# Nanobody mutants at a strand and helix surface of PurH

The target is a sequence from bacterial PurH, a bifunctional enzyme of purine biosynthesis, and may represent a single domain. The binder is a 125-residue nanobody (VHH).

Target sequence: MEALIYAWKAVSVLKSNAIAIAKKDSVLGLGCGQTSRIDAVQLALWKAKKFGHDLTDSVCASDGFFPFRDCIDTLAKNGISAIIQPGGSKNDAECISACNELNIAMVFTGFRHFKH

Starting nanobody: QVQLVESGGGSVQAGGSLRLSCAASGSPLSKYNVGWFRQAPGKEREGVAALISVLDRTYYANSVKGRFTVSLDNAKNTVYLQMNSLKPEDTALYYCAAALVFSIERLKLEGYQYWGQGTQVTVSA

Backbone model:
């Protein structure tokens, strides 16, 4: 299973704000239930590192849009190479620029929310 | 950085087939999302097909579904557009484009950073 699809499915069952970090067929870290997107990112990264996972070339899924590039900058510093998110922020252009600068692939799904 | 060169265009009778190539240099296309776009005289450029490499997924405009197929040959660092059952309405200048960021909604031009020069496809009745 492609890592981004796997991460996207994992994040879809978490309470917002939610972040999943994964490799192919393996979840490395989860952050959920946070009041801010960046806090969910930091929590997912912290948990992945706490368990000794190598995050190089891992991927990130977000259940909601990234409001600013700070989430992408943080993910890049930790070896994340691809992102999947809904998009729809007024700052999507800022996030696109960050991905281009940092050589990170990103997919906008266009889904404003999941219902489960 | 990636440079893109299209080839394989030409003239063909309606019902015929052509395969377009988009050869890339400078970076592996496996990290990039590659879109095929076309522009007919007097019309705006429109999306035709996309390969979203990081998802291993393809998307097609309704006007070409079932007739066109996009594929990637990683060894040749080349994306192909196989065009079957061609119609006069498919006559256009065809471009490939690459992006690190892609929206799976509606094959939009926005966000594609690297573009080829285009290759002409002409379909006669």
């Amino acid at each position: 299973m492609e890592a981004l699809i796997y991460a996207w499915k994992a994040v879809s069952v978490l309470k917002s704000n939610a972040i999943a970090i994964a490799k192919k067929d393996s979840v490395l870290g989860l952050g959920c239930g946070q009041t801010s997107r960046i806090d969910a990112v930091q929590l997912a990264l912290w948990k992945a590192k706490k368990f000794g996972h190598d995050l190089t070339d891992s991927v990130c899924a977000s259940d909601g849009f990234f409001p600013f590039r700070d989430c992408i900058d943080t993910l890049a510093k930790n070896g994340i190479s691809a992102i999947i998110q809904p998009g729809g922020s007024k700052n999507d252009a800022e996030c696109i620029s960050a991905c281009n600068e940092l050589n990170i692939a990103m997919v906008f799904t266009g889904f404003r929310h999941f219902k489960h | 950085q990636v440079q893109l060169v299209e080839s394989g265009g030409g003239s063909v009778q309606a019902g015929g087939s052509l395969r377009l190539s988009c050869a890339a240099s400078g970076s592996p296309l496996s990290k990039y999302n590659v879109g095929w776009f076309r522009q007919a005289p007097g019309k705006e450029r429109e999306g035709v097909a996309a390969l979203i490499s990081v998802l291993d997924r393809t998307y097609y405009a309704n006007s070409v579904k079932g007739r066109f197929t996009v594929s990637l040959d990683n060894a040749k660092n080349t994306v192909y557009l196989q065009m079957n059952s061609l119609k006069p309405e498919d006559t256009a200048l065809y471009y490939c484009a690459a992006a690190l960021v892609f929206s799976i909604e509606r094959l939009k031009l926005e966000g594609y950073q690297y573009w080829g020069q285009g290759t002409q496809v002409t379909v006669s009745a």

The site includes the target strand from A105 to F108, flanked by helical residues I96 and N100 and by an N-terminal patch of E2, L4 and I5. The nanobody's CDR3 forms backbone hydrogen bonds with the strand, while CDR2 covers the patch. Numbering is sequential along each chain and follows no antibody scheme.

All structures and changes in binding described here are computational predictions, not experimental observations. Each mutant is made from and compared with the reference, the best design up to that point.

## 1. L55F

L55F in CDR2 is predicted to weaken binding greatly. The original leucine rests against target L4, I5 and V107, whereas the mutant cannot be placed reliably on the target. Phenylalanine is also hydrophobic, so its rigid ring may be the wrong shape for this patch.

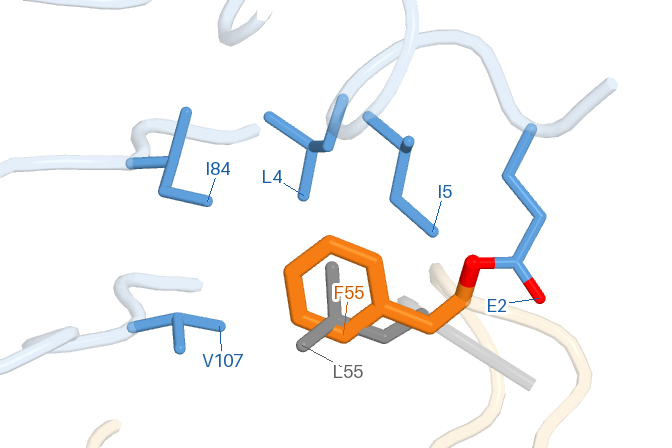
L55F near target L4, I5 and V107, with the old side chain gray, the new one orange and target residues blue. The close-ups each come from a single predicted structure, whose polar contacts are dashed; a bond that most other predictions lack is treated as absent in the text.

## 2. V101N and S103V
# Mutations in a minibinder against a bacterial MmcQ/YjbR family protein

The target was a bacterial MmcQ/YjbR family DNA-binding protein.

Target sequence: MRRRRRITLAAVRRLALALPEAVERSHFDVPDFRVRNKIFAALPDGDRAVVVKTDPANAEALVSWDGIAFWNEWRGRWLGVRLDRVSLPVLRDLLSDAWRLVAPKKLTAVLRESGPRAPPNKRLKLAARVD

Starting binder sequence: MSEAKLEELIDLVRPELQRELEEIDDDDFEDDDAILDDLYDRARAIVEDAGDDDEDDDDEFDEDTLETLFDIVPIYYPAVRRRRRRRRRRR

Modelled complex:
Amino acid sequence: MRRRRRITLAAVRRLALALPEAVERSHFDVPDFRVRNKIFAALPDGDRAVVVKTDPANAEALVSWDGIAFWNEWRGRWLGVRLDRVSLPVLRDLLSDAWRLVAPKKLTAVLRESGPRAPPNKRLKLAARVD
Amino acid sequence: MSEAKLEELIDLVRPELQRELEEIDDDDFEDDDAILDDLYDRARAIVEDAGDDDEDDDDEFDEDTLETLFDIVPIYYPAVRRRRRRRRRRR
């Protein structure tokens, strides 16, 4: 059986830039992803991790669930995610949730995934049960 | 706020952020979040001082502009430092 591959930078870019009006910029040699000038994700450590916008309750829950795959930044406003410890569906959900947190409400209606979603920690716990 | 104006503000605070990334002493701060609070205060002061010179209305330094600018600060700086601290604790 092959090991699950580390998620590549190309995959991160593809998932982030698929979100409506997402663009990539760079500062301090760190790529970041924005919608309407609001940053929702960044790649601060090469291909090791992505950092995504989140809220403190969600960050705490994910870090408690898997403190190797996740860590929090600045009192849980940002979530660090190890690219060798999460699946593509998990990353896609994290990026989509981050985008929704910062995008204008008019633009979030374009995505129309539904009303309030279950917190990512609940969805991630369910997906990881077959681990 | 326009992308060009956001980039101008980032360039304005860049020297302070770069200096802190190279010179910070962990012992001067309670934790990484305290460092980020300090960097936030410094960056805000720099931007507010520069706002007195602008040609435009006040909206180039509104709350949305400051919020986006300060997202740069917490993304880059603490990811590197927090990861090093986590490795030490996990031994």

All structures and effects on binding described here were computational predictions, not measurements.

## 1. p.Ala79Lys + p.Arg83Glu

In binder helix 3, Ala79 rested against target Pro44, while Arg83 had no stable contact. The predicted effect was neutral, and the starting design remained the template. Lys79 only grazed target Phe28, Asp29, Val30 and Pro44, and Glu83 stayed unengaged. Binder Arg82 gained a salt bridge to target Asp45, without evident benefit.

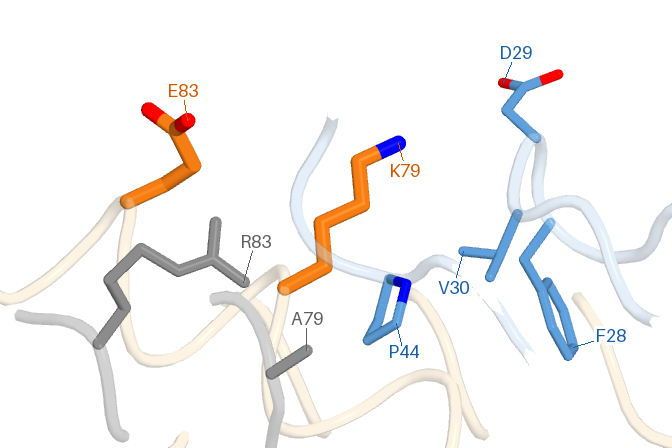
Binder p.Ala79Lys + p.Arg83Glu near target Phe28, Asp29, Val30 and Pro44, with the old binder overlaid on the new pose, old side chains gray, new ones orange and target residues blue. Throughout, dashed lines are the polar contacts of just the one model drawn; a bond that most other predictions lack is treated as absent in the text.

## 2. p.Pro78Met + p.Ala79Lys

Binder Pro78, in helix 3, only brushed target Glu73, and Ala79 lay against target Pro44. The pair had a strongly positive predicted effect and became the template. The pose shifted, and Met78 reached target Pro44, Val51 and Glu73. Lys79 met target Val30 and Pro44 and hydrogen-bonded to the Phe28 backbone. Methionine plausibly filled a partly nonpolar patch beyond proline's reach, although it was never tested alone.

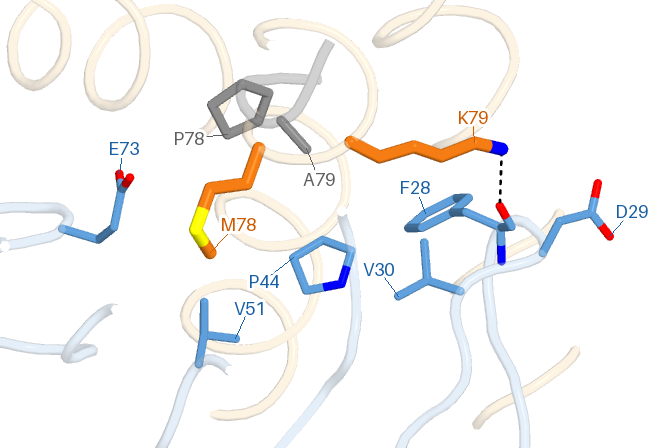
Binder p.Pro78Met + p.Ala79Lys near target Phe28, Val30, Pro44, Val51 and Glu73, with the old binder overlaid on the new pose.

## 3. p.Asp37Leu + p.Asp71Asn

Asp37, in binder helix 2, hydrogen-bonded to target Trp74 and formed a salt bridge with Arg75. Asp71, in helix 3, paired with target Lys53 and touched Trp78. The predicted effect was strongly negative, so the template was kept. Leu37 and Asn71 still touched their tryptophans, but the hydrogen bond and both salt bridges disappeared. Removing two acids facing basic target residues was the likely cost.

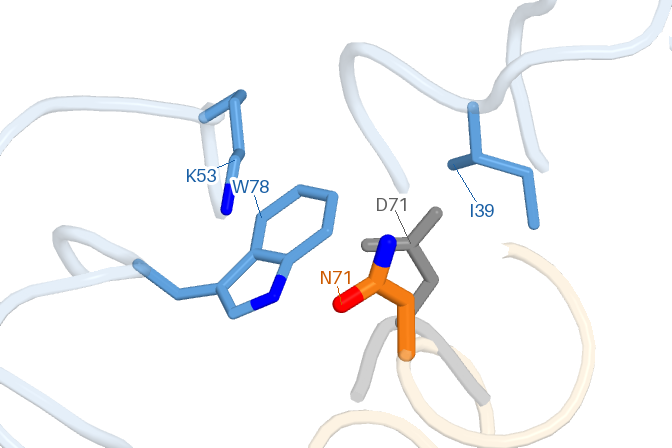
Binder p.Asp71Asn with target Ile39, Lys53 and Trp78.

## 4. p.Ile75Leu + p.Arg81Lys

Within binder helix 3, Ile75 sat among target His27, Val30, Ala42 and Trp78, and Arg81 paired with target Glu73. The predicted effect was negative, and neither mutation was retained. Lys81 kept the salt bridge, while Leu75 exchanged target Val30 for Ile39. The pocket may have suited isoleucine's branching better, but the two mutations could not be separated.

..............................

§ **WHAT YOU NEED TO DO**: Scan the material above for lines holding the string "paired" and copy those lines.

§ **EXERCISE RESPONSE**:
Asp37, in binder helix 2, hydrogen-bonded to target Trp74 and formed a salt bridge with Arg75. Asp71, in helix 3, paired with target Lys53 and touched Trp78. The predicted effect was strongly negative, so the template was kept. Leu37 and Asn71 still touched their tryptophans, but the hydrogen bond and both salt bridges disappeared. Removing two acids facing basic target residues was the likely cost.
Within binder helix 3, Ile75 sat among target His27, Val30, Ala42 and Trp78, and Arg81 paired with target Glu73. The predicted effect was negative, and neither mutation was retained. Lys81 kept the salt bridge, while Leu75 exchanged target Val30 for Ile39. The pocket may have suited isoleucine's branching better, but the two mutations could not be separated.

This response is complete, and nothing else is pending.